| What is expected |
The records appear below. Set down exactly each line from the one that contains "Solution: The pair is predicted to be deleterious." through the last, both included.

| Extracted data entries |

──────

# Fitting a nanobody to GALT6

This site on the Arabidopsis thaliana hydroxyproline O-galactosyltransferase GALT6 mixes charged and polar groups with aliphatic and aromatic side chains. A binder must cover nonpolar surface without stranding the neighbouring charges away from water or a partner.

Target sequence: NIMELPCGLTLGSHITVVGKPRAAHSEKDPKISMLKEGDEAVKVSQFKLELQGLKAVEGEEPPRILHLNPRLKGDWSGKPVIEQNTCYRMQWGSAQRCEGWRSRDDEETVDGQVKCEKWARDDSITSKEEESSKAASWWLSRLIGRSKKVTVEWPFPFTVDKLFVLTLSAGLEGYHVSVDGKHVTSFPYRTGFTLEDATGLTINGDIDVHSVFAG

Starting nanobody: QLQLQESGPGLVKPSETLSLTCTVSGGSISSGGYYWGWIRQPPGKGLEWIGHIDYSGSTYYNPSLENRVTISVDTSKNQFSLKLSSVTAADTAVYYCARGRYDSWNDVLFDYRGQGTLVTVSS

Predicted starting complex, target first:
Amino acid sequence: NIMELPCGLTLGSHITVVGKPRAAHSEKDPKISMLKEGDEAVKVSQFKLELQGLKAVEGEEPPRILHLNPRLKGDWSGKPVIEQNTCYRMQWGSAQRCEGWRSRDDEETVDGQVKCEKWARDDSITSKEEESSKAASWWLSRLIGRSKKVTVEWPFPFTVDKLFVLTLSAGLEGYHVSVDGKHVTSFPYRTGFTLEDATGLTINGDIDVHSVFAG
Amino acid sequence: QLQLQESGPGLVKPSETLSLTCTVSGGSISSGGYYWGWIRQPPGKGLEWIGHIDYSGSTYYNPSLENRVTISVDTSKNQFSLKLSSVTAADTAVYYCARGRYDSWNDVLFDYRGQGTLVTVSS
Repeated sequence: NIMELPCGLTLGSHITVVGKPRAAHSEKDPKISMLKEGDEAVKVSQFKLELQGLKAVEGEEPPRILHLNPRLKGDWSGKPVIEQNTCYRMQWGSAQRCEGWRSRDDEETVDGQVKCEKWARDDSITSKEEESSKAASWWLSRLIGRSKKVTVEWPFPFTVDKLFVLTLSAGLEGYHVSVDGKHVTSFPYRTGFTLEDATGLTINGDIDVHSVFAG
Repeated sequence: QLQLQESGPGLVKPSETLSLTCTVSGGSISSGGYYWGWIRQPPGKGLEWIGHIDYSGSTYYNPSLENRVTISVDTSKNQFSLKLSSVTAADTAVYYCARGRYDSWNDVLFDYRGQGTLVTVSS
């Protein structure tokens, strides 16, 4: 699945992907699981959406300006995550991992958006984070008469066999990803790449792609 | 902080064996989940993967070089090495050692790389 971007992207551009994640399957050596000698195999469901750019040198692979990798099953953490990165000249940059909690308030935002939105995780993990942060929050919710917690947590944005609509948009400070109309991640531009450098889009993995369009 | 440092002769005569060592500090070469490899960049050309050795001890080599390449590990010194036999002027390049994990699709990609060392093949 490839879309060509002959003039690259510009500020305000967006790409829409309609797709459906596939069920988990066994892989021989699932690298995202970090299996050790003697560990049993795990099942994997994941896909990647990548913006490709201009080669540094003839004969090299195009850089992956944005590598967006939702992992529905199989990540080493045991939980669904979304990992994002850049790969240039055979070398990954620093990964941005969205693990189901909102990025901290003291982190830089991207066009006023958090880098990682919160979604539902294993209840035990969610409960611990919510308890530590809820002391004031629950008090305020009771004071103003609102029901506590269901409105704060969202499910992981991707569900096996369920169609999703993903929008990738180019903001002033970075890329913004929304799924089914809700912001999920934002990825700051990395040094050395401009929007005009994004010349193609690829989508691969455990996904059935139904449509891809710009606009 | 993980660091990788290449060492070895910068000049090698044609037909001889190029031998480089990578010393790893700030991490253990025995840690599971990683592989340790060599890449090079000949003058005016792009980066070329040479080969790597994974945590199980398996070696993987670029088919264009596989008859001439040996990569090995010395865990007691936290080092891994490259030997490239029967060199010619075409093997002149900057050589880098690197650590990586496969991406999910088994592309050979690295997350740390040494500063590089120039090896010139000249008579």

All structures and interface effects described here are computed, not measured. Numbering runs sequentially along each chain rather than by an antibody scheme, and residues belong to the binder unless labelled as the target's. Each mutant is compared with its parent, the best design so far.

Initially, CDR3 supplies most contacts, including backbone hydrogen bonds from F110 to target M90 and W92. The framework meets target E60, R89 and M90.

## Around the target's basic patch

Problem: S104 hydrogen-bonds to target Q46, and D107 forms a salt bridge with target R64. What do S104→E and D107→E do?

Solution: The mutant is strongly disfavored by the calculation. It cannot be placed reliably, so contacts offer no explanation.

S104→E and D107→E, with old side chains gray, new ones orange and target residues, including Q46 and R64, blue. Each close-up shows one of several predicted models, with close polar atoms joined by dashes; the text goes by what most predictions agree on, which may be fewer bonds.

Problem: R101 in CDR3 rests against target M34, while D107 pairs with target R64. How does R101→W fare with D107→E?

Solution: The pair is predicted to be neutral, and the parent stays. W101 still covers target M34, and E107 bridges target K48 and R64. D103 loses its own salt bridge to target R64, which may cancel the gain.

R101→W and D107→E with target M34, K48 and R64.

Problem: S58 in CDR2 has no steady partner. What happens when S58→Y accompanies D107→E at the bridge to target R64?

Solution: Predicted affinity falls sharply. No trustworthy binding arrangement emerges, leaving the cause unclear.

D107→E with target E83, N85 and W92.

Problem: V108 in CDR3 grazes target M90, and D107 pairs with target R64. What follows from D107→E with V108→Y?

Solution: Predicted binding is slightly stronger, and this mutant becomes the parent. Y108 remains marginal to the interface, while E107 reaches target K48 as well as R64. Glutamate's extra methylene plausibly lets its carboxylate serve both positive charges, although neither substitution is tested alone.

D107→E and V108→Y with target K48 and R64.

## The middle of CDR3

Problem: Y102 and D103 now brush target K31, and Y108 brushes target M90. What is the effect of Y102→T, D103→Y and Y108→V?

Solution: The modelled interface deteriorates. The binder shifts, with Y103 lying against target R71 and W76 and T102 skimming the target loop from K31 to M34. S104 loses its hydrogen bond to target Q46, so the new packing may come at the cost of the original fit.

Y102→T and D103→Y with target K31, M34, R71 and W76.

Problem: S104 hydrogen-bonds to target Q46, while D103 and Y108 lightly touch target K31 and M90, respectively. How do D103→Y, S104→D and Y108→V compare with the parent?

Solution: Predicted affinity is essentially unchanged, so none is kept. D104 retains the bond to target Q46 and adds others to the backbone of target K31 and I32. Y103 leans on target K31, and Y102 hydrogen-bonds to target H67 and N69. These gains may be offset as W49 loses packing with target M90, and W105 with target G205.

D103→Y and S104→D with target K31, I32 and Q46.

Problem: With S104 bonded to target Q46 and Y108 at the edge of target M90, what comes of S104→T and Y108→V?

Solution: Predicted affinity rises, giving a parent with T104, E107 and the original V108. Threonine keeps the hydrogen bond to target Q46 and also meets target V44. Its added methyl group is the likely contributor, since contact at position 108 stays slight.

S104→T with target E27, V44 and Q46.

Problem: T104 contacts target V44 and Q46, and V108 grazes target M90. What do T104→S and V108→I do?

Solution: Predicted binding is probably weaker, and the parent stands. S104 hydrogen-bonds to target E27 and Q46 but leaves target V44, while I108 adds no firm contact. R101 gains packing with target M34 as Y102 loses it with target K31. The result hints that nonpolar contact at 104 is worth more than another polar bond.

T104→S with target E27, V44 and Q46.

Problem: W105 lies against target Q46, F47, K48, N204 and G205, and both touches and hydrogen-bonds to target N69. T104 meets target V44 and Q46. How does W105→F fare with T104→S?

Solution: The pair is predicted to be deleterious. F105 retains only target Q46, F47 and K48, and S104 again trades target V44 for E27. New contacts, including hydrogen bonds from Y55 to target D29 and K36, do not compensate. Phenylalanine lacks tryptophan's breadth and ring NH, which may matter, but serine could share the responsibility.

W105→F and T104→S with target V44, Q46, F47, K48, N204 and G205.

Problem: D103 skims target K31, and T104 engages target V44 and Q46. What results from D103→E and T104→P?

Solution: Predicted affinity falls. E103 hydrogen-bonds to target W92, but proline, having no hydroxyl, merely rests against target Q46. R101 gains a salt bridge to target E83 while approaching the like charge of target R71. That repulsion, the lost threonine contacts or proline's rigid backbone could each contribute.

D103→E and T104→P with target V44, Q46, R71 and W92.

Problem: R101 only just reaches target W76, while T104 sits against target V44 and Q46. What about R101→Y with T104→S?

──────

| Answer space |
Solution: The pair is predicted to be deleterious. F105 retains only target Q46, F47 and K48, and S104 again trades target V44 for E27. New contacts, including hydrogen bonds from Y55 to target D29 and K36, do not compensate. Phenylalanine lacks tryptophan's breadth and ring NH, which may matter, but serine could share the responsibility.

W105→F and T104→S with target V44, Q46, F47, K48, N204 and G205.

Problem: D103 skims target K31, and T104 engages target V44 and Q46. What results from D103→E and T104→P?

Solution: Predicted affinity falls. E103 hydrogen-bonds to target W92, but proline, having no hydroxyl, merely rests against target Q46. R101 gains a salt bridge to target E83 while approaching the like charge of target R71. That repulsion, the lost threonine contacts or proline's rigid backbone could each contribute.

D103→E and T104→P with target V44, Q46, R71 and W92.

Problem: R101 only just reaches target W76, while T104 sits against target V44 and Q46. What about R101→Y with T104→S?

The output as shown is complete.